On November 21, 2024, DiBisceglie served as the Associate Head Coach for the Gill St. Bernard Knights, who boasted a 16-6-1 record. The team secured their seventh consecutive State title and tenth overall by triumphing over the top-seeded New Jersey South Boys Non-Public B Champion, Moorestown Friends High School, with an 8-0 victory, thereby clinching the overall New Jersey Boys Non-Public B Championship. Earlier, on November 12, 2024, the Knights advanced to the State Final by defeating the #1 seeded Montclair Kimberly Academy, marking their 10th Sectional Championship win since 2009.

In the spring of 2026, Gill St. Bernard’s made a major change to their Boy's Soccer program. Head Coach Tony Bednarsky retired from coaching on May 21st after 36 years, leading GSB Soccer to 610 wins. Bednarsky retired as one of the winningest coaches in New Jersey boys' soccer history.
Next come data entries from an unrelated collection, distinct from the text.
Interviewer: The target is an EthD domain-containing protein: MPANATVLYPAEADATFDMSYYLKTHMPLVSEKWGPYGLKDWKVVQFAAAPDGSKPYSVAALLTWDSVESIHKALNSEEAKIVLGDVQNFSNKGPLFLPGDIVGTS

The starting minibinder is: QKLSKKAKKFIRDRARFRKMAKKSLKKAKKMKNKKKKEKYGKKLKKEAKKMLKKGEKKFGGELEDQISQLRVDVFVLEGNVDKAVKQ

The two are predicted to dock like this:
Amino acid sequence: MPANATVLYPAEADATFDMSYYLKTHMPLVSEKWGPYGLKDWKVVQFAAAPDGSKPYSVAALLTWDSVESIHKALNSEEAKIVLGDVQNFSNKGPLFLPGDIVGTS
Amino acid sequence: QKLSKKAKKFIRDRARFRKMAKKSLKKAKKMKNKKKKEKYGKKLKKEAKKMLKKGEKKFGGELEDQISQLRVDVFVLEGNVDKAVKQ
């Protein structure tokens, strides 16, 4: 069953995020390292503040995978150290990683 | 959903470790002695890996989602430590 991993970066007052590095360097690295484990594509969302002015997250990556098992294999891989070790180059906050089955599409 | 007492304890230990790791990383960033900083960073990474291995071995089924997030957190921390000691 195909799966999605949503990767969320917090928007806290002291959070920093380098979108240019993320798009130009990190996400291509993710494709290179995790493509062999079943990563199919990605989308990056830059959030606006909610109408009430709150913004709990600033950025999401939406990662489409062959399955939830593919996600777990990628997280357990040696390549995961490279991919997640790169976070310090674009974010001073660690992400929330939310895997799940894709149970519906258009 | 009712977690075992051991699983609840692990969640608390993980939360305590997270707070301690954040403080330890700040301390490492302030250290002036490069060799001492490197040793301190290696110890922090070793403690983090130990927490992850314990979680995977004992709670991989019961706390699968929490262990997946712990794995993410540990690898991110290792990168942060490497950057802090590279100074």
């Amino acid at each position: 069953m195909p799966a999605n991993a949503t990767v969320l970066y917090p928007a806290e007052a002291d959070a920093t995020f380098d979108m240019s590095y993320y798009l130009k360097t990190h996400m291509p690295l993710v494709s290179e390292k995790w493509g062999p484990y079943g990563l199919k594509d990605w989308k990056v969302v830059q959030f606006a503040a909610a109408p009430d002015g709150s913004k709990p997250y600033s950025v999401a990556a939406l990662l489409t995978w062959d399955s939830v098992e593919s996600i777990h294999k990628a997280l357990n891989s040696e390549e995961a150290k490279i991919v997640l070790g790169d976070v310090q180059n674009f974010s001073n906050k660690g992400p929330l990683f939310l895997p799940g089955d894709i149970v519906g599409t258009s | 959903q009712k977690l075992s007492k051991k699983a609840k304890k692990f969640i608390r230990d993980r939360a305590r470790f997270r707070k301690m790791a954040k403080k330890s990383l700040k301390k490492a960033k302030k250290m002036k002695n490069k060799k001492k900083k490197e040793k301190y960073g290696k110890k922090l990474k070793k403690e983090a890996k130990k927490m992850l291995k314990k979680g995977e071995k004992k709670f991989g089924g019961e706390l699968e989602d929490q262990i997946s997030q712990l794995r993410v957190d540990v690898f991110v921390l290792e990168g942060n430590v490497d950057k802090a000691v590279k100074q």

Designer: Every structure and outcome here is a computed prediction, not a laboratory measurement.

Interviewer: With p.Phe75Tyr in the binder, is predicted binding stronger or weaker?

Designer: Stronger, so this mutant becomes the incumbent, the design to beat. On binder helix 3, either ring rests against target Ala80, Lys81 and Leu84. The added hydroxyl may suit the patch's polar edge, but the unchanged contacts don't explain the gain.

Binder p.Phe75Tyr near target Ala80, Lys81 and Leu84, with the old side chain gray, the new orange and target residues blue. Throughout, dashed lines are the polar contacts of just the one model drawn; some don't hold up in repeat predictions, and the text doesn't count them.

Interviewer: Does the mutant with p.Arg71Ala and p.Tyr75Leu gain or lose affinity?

On the same day, Director of Athletics Jenn Noon announced that Tim DiBisceglie ’13 will take over as Boys’ Soccer Head Coach. “Noon stated that DiBisceglie's understanding of the school's tradition as a former student-athlete would help carry the program forward.” DiBisceglie will begin the 2026 season with an overall coaching record of 122-45-11 including seven New Jersey state titles in his eight years at Gill St Bernard's. As a player for GSB (2009-12), his team's overall record was 55-17-2 with one NJ state, three Non-Public B, one Prep-B, and two Valley Division championships.